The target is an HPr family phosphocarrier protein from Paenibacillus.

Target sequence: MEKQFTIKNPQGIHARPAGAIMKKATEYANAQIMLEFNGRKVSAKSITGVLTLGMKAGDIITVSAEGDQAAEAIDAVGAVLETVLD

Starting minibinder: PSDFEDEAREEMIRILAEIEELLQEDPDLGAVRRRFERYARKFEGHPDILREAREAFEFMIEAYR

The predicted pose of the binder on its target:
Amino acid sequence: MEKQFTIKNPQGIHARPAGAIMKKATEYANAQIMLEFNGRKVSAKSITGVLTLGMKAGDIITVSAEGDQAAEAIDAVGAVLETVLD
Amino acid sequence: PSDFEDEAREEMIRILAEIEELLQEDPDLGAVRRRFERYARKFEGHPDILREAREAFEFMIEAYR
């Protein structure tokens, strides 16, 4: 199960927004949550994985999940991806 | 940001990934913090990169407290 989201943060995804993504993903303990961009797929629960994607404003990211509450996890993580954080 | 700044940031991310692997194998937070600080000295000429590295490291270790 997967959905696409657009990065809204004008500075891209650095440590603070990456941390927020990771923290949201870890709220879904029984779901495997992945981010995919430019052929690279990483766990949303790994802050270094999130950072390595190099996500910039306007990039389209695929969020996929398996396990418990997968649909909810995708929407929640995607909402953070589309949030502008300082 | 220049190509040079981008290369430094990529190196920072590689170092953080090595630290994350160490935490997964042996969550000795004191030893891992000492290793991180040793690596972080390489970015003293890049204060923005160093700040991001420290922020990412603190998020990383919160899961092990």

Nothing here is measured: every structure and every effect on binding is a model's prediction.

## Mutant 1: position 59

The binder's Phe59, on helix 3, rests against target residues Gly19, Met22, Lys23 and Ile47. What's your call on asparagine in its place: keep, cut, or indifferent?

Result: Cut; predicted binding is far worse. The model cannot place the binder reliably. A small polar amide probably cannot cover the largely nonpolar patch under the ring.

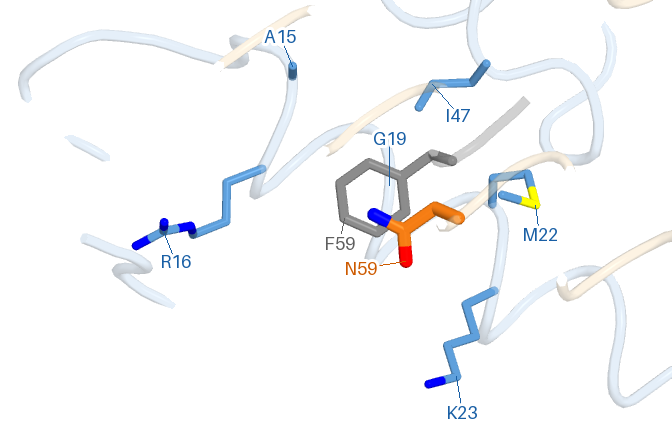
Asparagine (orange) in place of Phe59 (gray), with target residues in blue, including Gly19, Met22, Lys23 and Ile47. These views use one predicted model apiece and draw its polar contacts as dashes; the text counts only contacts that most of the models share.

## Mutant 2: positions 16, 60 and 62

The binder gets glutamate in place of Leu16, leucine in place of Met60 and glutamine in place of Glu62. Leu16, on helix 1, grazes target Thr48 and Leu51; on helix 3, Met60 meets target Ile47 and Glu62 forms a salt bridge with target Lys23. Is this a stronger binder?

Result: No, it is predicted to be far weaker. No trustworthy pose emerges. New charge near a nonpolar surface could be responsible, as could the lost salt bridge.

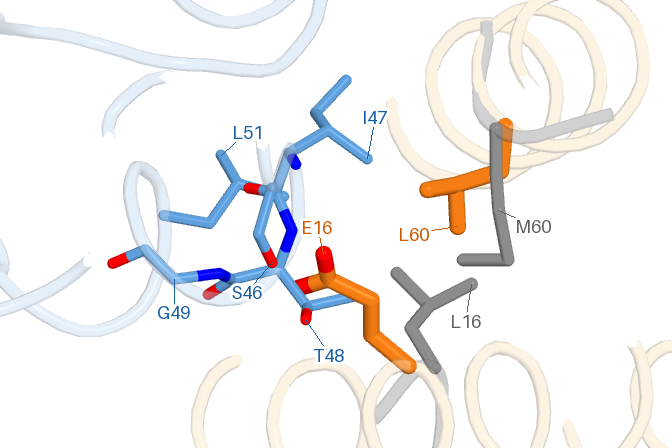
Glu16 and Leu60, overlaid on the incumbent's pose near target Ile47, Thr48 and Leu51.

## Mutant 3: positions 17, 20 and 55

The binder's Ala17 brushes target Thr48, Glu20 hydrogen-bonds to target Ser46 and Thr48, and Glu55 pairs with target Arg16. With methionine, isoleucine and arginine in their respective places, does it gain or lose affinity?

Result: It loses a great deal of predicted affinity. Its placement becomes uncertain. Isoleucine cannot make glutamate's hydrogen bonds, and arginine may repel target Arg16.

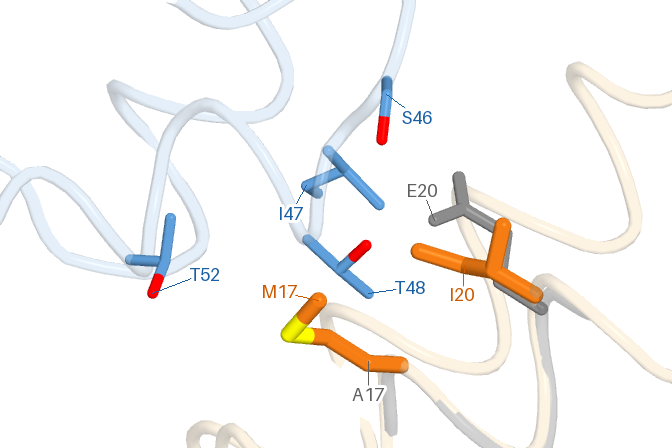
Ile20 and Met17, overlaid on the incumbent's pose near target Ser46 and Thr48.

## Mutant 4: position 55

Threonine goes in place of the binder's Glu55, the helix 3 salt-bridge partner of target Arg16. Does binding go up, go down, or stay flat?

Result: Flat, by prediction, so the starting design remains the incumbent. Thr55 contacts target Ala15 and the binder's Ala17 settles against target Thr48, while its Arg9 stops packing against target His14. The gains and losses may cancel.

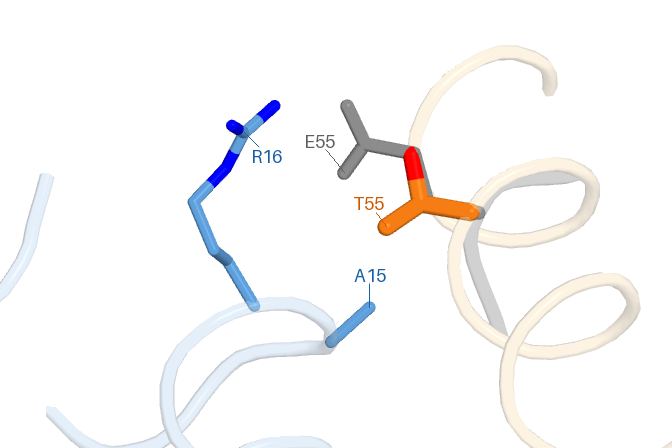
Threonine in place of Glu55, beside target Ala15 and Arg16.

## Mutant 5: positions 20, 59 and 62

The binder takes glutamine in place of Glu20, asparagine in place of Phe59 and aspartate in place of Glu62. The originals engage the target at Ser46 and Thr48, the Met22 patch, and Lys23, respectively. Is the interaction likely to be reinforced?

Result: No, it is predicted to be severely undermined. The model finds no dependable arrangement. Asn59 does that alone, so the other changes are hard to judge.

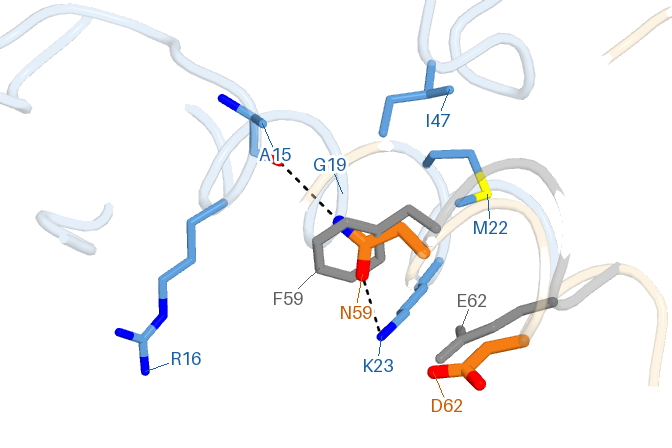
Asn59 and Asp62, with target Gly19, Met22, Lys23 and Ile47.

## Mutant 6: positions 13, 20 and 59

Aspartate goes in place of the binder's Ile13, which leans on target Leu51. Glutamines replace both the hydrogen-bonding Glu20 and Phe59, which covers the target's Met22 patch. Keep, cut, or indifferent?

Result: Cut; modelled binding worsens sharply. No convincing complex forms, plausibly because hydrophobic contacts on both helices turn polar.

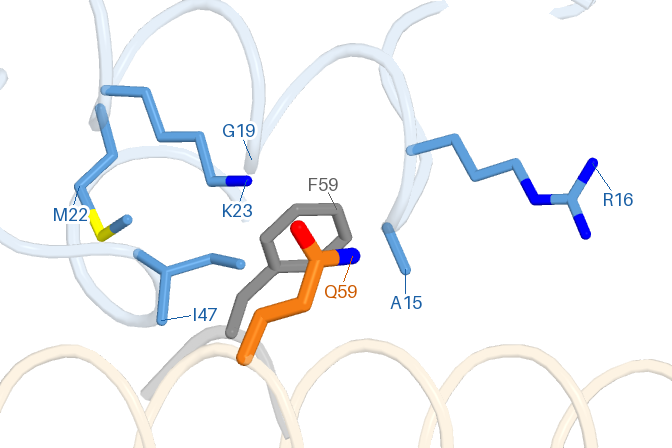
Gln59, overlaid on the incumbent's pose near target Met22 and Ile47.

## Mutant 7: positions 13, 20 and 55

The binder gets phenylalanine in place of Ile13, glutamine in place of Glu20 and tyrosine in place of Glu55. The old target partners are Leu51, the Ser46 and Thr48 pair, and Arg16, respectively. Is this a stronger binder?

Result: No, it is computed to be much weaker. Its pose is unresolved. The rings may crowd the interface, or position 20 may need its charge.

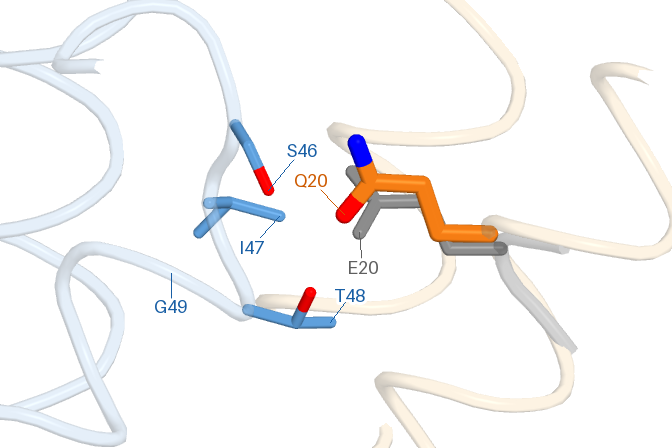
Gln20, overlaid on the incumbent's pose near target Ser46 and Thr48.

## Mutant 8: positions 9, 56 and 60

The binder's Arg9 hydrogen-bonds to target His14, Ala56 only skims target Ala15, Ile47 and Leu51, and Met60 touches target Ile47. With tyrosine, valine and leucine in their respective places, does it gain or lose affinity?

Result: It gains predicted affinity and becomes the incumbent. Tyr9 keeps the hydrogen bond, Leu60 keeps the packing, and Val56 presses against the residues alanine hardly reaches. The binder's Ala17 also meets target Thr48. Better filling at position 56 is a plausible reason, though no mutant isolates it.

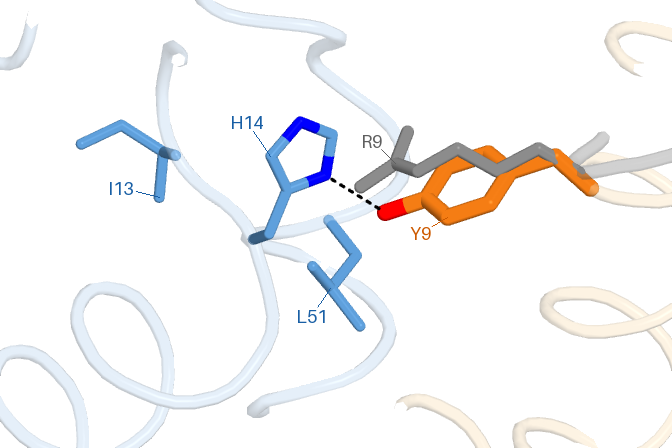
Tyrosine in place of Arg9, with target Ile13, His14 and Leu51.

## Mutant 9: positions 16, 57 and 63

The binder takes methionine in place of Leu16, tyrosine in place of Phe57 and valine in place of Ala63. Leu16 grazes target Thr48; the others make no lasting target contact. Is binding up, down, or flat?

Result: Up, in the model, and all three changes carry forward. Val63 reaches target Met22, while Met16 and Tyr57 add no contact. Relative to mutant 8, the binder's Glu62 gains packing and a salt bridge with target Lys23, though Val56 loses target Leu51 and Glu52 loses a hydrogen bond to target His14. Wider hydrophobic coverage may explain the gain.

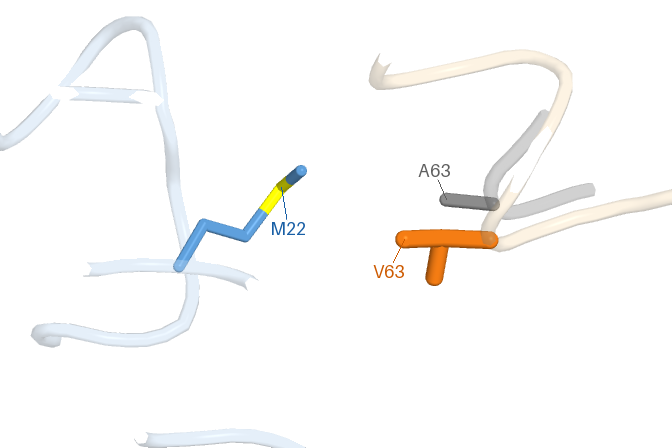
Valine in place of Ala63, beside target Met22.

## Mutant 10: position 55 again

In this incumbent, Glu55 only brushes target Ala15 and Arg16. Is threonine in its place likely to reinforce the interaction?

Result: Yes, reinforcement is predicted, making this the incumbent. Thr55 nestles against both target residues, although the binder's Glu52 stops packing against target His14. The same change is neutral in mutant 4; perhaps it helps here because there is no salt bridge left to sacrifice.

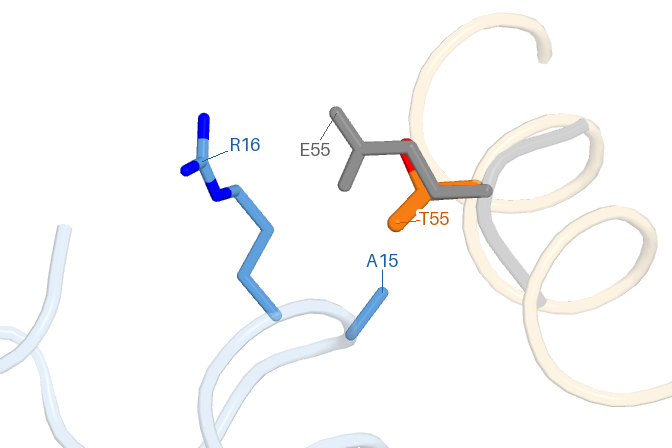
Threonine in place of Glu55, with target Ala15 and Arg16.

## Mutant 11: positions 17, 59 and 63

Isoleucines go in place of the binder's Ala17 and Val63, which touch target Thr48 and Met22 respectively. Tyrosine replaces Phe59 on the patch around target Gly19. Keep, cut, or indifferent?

********************

** Task statement **
Restate the whole listing exactly as written, minus the pictures.

** Solution **
The target is an HPr family phosphocarrier protein from Paenibacillus.

Target sequence: MEKQFTIKNPQGIHARPAGAIMKKATEYANAQIMLEFNGRKVSAKSITGVLTLGMKAGDIITVSAEGDQAAEAIDAVGAVLETVLD

Starting minibinder: PSDFEDEAREEMIRILAEIEELLQEDPDLGAVRRRFERYARKFEGHPDILREAREAFEFMIEAYR

The predicted pose of the binder on its target:
Amino acid sequence: MEKQFTIKNPQGIHARPAGAIMKKATEYANAQIMLEFNGRKVSAKSITGVLTLGMKAGDIITVSAEGDQAAEAIDAVGAVLETVLD
Amino acid sequence: PSDFEDEAREEMIRILAEIEELLQEDPDLGAVRRRFERYARKFEGHPDILREAREAFEFMIEAYR
């Protein structure tokens, strides 16, 4: 199960927004949550994985999940991806 | 940001990934913090990169407290 989201943060995804993504993903303990961009797929629960994607404003990211509450996890993580954080 | 700044940031991310692997194998937070600080000295000429590295490291270790 997967959905696409657009990065809204004008500075891209650095440590603070990456941390927020990771923290949201870890709220879904029984779901495997992945981010995919430019052929690279990483766990949303790994802050270094999130950072390595190099996500910039306007990039389209695929969020996929398996396990418990997968649909909810995708929407929640995607909402953070589309949030502008300082 | 220049190509040079981008290369430094990529190196920072590689170092953080090595630290994350160490935490997964042996969550000795004191030893891992000492290793991180040793690596972080390489970015003293890049204060923005160093700040991001420290922020990412603190998020990383919160899961092990």

Nothing here is measured: every structure and every effect on binding is a model's prediction.

## Mutant 1: position 59

The binder's Phe59, on helix 3, rests against target residues Gly19, Met22, Lys23 and Ile47. What's your call on asparagine in its place: keep, cut, or indifferent?

Result: Cut; predicted binding is far worse. The model cannot place the binder reliably. A small polar amide probably cannot cover the largely nonpolar patch under the ring.

Asparagine (orange) in place of Phe59 (gray), with target residues in blue, including Gly19, Met22, Lys23 and Ile47. These views use one predicted model apiece and draw its polar contacts as dashes; the text counts only contacts that most of the models share.

## Mutant 2: positions 16, 60 and 62

The binder gets glutamate in place of Leu16, leucine in place of Met60 and glutamine in place of Glu62. Leu16, on helix 1, grazes target Thr48 and Leu51; on helix 3, Met60 meets target Ile47 and Glu62 forms a salt bridge with target Lys23. Is this a stronger binder?

Result: No, it is predicted to be far weaker. No trustworthy pose emerges. New charge near a nonpolar surface could be responsible, as could the lost salt bridge.

Glu16 and Leu60, overlaid on the incumbent's pose near target Ile47, Thr48 and Leu51.

## Mutant 3: positions 17, 20 and 55

The binder's Ala17 brushes target Thr48, Glu20 hydrogen-bonds to target Ser46 and Thr48, and Glu55 pairs with target Arg16. With methionine, isoleucine and arginine in their respective places, does it gain or lose affinity?

Result: It loses a great deal of predicted affinity. Its placement becomes uncertain. Isoleucine cannot make glutamate's hydrogen bonds, and arginine may repel target Arg16.

Ile20 and Met17, overlaid on the incumbent's pose near target Ser46 and Thr48.

## Mutant 4: position 55

Threonine goes in place of the binder's Glu55, the helix 3 salt-bridge partner of target Arg16. Does binding go up, go down, or stay flat?

Result: Flat, by prediction, so the starting design remains the incumbent. Thr55 contacts target Ala15 and the binder's Ala17 settles against target Thr48, while its Arg9 stops packing against target His14. The gains and losses may cancel.

Threonine in place of Glu55, beside target Ala15 and Arg16.

## Mutant 5: positions 20, 59 and 62

The binder takes glutamine in place of Glu20, asparagine in place of Phe59 and aspartate in place of Glu62. The originals engage the target at Ser46 and Thr48, the Met22 patch, and Lys23, respectively. Is the interaction likely to be reinforced?

Result: No, it is predicted to be severely undermined. The model finds no dependable arrangement. Asn59 does that alone, so the other changes are hard to judge.

Asn59 and Asp62, with target Gly19, Met22, Lys23 and Ile47.

## Mutant 6: positions 13, 20 and 59

Aspartate goes in place of the binder's Ile13, which leans on target Leu51. Glutamines replace both the hydrogen-bonding Glu20 and Phe59, which covers the target's Met22 patch. Keep, cut, or indifferent?

Result: Cut; modelled binding worsens sharply. No convincing complex forms, plausibly because hydrophobic contacts on both helices turn polar.

Gln59, overlaid on the incumbent's pose near target Met22 and Ile47.

## Mutant 7: positions 13, 20 and 55

The binder gets phenylalanine in place of Ile13, glutamine in place of Glu20 and tyrosine in place of Glu55. The old target partners are Leu51, the Ser46 and Thr48 pair, and Arg16, respectively. Is this a stronger binder?

Result: No, it is computed to be much weaker. Its pose is unresolved. The rings may crowd the interface, or position 20 may need its charge.

Gln20, overlaid on the incumbent's pose near target Ser46 and Thr48.

## Mutant 8: positions 9, 56 and 60

The binder's Arg9 hydrogen-bonds to target His14, Ala56 only skims target Ala15, Ile47 and Leu51, and Met60 touches target Ile47. With tyrosine, valine and leucine in their respective places, does it gain or lose affinity?

Result: It gains predicted affinity and becomes the incumbent. Tyr9 keeps the hydrogen bond, Leu60 keeps the packing, and Val56 presses against the residues alanine hardly reaches. The binder's Ala17 also meets target Thr48. Better filling at position 56 is a plausible reason, though no mutant isolates it.

Tyrosine in place of Arg9, with target Ile13, His14 and Leu51.

## Mutant 9: positions 16, 57 and 63

The binder takes methionine in place of Leu16, tyrosine in place of Phe57 and valine in place of Ala63. Leu16 grazes target Thr48; the others make no lasting target contact. Is binding up, down, or flat?

Result: Up, in the model, and all three changes carry forward. Val63 reaches target Met22, while Met16 and Tyr57 add no contact. Relative to mutant 8, the binder's Glu62 gains packing and a salt bridge with target Lys23, though Val56 loses target Leu51 and Glu52 loses a hydrogen bond to target His14. Wider hydrophobic coverage may explain the gain.

Valine in place of Ala63, beside target Met22.

## Mutant 10: position 55 again

In this incumbent, Glu55 only brushes target Ala15 and Arg16. Is threonine in its place likely to reinforce the interaction?

Result: Yes, reinforcement is predicted, making this the incumbent. Thr55 nestles against both target residues, although the binder's Glu52 stops packing against target His14. The same change is neutral in mutant 4; perhaps it helps here because there is no salt bridge left to sacrifice.

Threonine in place of Glu55, with target Ala15 and Arg16.

## Mutant 11: positions 17, 59 and 63

Isoleucines go in place of the binder's Ala17 and Val63, which touch target Thr48 and Met22 respectively. Tyrosine replaces Phe59 on the patch around target Gly19. Keep, cut, or indifferent?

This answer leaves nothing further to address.